A expressão
“caça às bruxas” anda nas bocas do mundo. Pensava eu que tinha a ver com a
demissão da procuradora Sally Yates e do diretor do FBI James Comey por se
terem tornado inconvenientes para Donald J. Trump. Afinal, a caça virou-se
contra o caçador. Pelo menos, é o que diz o próprio Tump, que se queixa de ser
vítima da maior caça às bruxas de que algum político alguma vez foi alvo. As
bruxas de Salem dão voltas na tumba. Nestas duas últimas semanas, é bem
possível escutar as suas gargalhas sinistras nas noites ainda frescas deste
Maio.
A outra
palavra que circula nos EUA e na imprensa internacional é “impeachment”. Em português, talvez se possa traduzir para impugnação. A confirmar-se, levaria à destituição do
presidente, uma palavra portuguesa bem mais fácil de manejar. Donald Trump arrisca-se
assim a ter um dos mandatos mais breves da história norte-americana, ficando
apenas atrás de William Harrison (1841, morreu de pneumonia ao 32º dia de
mandato) e possivelmente de James Garfield (1881, assassinado após 6 meses de
mandato). E seria o terceiro presidente sob a mira de um processo de impugnação, depois de Andrew Johnson, em 1868, Richard Nixon, em 1974, e Bill
Clinton, em 1998. Apenas Nixon se viu obrigado a deixar o cargo, no âmbito do
célebre Watergate; contudo não por
força do processo em si, mas sim porque se demitiu um dia antes da votação no
Senado. Já Johnson e Clinton viram os seus processos rejeitados no Senado.
Os
analistas têm-se mostrado consensuais nesta matéria: é difícil destituir um presidente nos EUA.

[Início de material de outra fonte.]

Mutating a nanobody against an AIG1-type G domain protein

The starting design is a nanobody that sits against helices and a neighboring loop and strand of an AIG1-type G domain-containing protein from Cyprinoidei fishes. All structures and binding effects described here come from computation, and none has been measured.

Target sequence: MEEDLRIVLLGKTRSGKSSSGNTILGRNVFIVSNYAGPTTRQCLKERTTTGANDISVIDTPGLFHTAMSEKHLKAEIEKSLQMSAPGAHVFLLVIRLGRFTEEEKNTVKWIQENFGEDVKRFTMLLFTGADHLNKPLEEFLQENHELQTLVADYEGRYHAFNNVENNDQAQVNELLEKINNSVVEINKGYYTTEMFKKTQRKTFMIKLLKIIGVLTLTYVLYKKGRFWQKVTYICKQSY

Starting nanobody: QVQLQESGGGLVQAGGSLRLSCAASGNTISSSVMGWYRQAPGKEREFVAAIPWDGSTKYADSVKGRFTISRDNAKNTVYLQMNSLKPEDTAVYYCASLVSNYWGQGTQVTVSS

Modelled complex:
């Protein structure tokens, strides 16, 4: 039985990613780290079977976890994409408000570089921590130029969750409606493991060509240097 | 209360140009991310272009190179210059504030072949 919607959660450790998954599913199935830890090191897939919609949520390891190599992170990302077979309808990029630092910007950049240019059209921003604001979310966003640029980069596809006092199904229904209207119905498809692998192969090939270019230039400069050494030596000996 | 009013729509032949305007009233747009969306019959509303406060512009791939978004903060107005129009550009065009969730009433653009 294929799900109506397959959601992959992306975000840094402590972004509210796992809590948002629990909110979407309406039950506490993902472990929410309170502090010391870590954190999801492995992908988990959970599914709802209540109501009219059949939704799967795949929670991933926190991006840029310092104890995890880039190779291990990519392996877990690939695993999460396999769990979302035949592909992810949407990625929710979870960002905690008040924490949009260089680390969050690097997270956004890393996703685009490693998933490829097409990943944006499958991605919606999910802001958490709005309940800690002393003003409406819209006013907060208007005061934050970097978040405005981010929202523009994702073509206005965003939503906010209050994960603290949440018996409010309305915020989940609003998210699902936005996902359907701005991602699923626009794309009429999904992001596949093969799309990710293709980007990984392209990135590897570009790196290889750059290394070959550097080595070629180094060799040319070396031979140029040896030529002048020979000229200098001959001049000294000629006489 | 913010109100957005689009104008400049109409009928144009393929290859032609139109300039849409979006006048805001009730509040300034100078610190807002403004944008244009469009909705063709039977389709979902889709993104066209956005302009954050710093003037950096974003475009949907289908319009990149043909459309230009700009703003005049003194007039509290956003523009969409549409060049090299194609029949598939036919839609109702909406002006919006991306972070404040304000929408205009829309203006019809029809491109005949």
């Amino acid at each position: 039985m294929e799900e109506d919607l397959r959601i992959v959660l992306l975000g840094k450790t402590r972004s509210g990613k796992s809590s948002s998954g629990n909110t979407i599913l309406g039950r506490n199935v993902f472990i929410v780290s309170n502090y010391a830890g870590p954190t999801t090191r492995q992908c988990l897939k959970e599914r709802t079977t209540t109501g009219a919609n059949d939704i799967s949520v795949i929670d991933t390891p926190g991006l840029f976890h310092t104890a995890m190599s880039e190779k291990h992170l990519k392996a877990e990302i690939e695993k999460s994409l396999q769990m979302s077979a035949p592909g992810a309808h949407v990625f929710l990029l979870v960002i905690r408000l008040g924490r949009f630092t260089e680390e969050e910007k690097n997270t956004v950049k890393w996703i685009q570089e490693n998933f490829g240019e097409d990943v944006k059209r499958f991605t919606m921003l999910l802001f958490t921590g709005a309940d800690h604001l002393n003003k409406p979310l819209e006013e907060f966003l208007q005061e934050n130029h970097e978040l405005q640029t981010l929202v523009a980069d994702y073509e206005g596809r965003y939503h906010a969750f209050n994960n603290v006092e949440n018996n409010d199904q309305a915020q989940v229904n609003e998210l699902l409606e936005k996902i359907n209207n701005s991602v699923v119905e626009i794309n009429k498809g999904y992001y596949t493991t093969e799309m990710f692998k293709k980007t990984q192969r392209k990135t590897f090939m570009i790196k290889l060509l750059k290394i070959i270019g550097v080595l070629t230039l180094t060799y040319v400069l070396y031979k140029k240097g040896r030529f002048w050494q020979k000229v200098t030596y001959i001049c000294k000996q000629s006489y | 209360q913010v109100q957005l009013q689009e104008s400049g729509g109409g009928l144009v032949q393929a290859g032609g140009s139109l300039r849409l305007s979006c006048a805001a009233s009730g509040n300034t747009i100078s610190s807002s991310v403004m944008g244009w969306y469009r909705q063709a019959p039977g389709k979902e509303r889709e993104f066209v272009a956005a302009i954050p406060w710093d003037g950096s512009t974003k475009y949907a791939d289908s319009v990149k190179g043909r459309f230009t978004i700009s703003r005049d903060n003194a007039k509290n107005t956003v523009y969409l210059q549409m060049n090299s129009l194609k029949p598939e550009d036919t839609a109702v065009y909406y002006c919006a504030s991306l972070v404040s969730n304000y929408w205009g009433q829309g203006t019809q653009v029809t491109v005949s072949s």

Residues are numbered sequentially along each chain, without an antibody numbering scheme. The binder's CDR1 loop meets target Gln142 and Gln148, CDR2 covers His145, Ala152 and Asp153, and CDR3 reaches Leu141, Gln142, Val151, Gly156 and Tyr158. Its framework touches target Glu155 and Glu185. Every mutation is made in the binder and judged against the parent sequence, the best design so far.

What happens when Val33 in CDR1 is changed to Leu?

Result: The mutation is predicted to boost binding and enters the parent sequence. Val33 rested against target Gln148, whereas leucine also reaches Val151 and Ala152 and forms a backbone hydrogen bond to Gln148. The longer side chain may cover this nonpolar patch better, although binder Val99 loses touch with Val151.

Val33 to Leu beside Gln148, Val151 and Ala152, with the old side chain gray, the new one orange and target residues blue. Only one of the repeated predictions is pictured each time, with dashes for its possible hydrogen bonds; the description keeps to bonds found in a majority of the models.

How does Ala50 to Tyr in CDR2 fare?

Contudo, há que considerar que o caso de Trump reveste-se de algumas
particularidades, que podem de facto levar o processo avante.
A primeira
é que, apesar de tanto o Congresso como o Senado contarem com maioria
republicana, Donald Trump não goza da preferência de vários correligionários. Tal
ficou bem patente não só durante a campanha eleitoral, mas também já durante a
presidência, em que o magnata viu várias das suas propostas rejeitadas nestas
Câmaras, como por exemplo o plano de saúde. Assim sendo, talvez a maioria de
dois terços, que permitiria levar à destituição do presidente, não seja tão
utópica quanto se possa pensar. Sobretudo tendo em conta que o sistema
norte-americano prevê que nesse caso o vice-presidente assuma de imediato a
administração do país. Ora, Mike Pence é um republicano bem mais consensual do
que o excêntrico e polémico Donald J. Trump e com certeza seria mais do agrado
das pessoas do partido.
A segunda
particularidade tem a ver com o medíocre índice de popularidade de que o atual
presidente goza. Tal falta de aprovação pública pode tornar mais fácil o voto
dos congressistas e senadores a favor da impugnação.
A terceira
questão prende-se com a razão que espoletou esta caça às bruxas
(independentemente de quem é caçador e quem é caçado): a segurança interna do
país. Esta é uma matéria a que os cidadãos norte-americanos são extremamente sensíveis,
sobretudo desde os ataques do 11 de Setembro. Aliás, este foi um dos bastiões
explorado por Donald Trump durante a campanha e que contribuiu para a sua
vitória, numa lógica securitária e nacionalista. Agora, Trump vira o bico ao
prego e afirma ter direito a partilhar informações de segurança com a Rússia, o
que, em última análise, pode abrir uma brecha na defesa antiterrorista dos EUA.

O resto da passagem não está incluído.